Republicans don’t have Mike Madigan to kick around anymore
In 2020, Republicans’ biggest wins were defeating the so-called Fair Tax and the retention of Democratic Supreme Court justice Thomas Kilbride. In both elections, the party ran against the former House speaker, seen as the embodiment of Democratic corruption. “I chaired the campaign that ousted Kilbride, but our real opponent was Mike Madigan,” says Jim Nowlan, a former Republican state representative, newspaper columnist, and coauthor of Fixing Illinois, who lives in Princeton. “We saw Kilbride as a Madigan toady, and it worked, because most voters knew and detested Madigan. The Republicans will try to keep that alive.”

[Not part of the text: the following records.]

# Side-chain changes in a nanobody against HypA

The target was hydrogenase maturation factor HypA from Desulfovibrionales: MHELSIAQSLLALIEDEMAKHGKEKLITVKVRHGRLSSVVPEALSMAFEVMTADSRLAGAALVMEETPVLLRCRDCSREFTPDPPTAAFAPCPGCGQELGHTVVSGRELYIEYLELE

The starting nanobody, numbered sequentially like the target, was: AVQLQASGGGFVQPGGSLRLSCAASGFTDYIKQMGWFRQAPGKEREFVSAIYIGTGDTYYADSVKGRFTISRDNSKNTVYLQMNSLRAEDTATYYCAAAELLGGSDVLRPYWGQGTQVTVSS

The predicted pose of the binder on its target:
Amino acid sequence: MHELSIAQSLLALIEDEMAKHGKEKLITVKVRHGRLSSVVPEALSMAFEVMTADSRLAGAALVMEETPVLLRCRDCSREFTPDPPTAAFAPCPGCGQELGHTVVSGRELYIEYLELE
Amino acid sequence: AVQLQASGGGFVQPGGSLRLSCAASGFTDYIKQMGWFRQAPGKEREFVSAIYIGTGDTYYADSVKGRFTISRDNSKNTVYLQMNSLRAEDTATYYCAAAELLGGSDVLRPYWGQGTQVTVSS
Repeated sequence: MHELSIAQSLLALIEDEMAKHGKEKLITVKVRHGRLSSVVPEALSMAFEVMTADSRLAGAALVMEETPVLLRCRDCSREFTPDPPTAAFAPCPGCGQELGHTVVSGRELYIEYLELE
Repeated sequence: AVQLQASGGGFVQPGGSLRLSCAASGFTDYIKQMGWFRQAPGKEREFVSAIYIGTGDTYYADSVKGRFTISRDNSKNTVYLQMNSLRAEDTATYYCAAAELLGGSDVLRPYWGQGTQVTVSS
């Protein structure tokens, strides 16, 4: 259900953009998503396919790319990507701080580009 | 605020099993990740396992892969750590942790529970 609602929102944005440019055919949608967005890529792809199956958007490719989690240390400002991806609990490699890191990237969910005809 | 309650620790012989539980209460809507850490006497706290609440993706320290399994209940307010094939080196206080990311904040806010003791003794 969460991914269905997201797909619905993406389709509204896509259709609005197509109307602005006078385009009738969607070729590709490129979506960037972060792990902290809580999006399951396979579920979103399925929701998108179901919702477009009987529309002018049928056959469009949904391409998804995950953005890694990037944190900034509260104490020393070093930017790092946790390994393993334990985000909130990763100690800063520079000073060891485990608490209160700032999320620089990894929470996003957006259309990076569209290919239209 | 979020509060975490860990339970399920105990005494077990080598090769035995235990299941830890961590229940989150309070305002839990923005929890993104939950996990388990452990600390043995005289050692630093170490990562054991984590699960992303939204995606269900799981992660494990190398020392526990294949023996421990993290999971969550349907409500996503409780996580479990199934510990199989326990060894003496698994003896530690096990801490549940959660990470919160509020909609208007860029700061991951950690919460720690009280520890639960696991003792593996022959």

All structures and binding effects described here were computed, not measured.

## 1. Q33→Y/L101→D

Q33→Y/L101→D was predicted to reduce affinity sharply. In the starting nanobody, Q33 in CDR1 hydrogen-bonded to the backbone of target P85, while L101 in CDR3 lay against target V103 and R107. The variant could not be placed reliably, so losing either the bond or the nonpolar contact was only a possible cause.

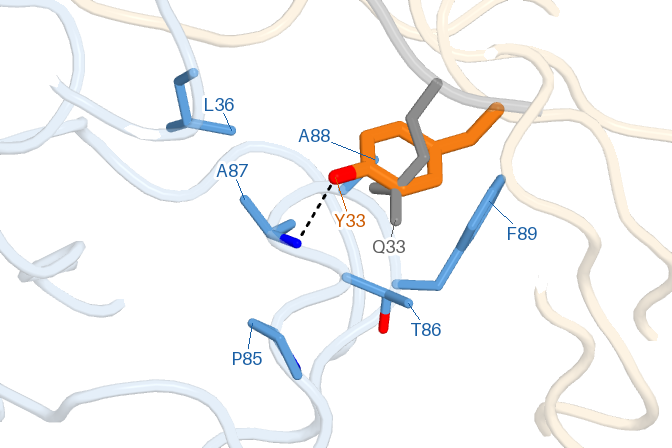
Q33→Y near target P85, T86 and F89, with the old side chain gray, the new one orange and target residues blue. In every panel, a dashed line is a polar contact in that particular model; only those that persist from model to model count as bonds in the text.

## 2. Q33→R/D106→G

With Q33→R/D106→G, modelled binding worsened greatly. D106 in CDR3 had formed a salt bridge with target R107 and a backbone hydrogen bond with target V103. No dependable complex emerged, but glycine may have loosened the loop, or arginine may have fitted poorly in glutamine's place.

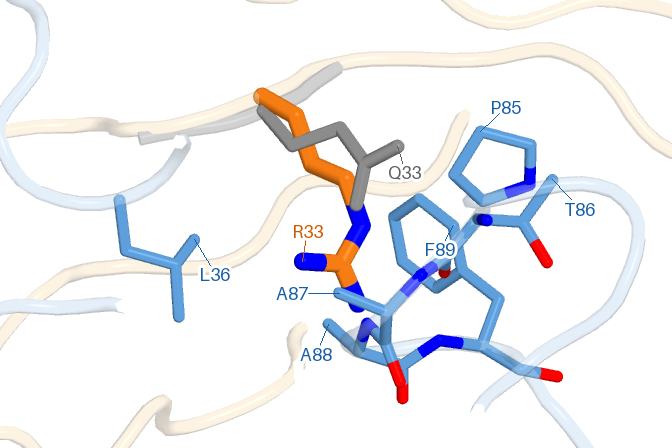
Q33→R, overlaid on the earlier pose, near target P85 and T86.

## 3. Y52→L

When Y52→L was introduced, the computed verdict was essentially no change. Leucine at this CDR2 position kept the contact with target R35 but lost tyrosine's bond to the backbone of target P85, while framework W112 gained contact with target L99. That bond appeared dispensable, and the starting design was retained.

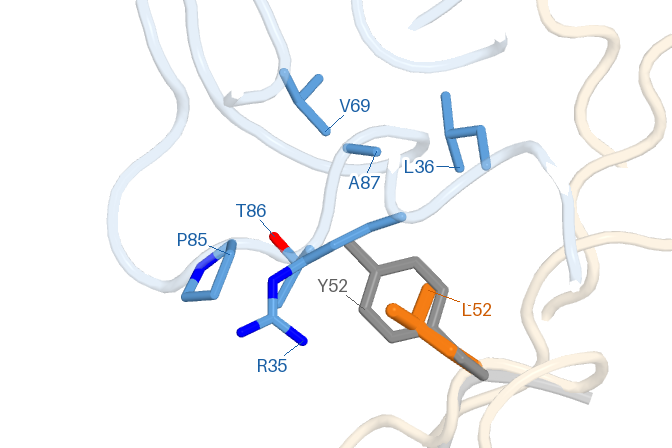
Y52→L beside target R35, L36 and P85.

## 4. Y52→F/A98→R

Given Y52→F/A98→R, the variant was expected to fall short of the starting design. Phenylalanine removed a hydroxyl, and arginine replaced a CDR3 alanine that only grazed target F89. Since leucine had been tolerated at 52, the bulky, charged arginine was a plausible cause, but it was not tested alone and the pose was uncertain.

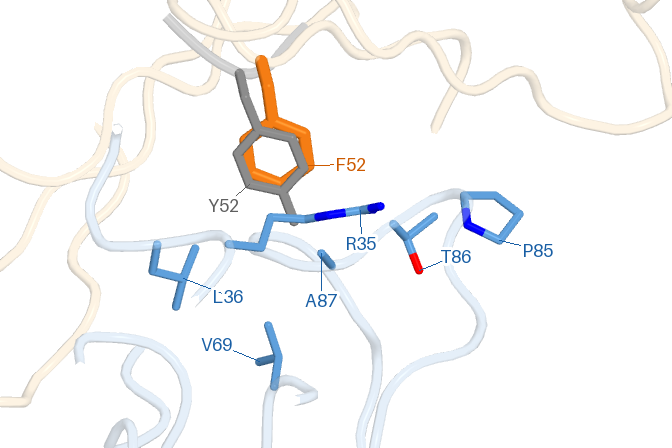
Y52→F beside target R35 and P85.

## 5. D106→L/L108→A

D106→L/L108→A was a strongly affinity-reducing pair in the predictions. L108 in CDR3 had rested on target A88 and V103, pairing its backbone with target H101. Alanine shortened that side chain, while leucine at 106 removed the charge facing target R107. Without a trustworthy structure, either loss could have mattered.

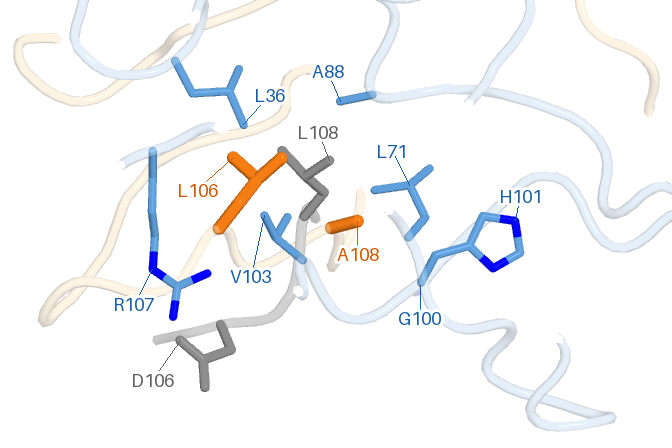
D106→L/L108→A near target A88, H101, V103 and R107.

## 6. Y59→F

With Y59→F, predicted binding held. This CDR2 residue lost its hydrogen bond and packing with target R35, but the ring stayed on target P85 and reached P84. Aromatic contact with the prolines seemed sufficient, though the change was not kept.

Bruce Rauner moved to Florida
The ex-governor donated $36.8 million to the Illinois Republican Party between 2014 and 2018. Then he lost the governorship, left the state, and stopped writing checks. Ken Griffin, the conservative movement’s new sugar daddy, realized that funding Republican candidates here is futile and spent his money to defeat the Fair Tax, rather than to build the party.
Trump has divided the party
U.S. representative Adam Kinzinger, a Republican from Channahon, voted to impeach the former president for inciting the storming of the U.S. Capitol, then started the Country First PAC to “reject the politics of fear and all who practice it.” That’s a popular stance in Kinzinger’s exurban district, but the farther south you travel, the more popular Trump remains. Both southern Illinois representatives, Mary Miller and Mike Bost, voted against certifying Joe Biden’s Electoral College win. Bailey, the ultraconservative candidate for governor, called Kinzinger a Democrat and suggested he resign. Says John Jackson of the Paul Simon Public Policy Institute at Southern Illinois University: “Kinzinger has statewide ambitions, but strikes me as a much stronger general election candidate than a candidate in the Republican primary” — which is dominated by pro-Trump voters. That’s a conundrum for the entire party. “The kinds of Republicans that always won in Illinois — Jim Edgar, George Ryan, Mark Kirk — were not Trump people,” Jackson says.
Republican national committeeman Richard Porter sees a glimmer for the party in the rejection of Pritzker’s Fair Tax. Republicans, he believes, can bond again with suburban voters on economic issues. “The game is won in the suburbs,” he says. “They slipped away from us in ’18 and ’20. Can they swing back in ’22? We need to connect with suburban voters where they are. They tend not to be cultural conservatives, but they believe in providing government at a reasonable price.” It’ll help too, he says, if Democrats “overplay their hand by promoting ultraliberal policies.”
In recent decades, Republicans have won statewide elections only when running against weak or unpopular Democrats: Peter Fitzgerald vs. scandal-plagued Carol Moseley Braun; Mark Kirk vs. Alexi Giannoulias, whose campaign was tainted by allegations against his family’s bank; and Bruce Rauner vs. Pat Quinn, who raised corporate and individual taxes during his single full term as governor. Now they have to hope Pritzker shoots himself in the foot so badly that not even his billions can bail him out. (In March, he preemptively dropped $35 million in his campaign coffers without even committing to a reelection bid.) That’s what it has come to for Illinois’s second party: Republicans don’t win elections here anymore; Democrats lose them.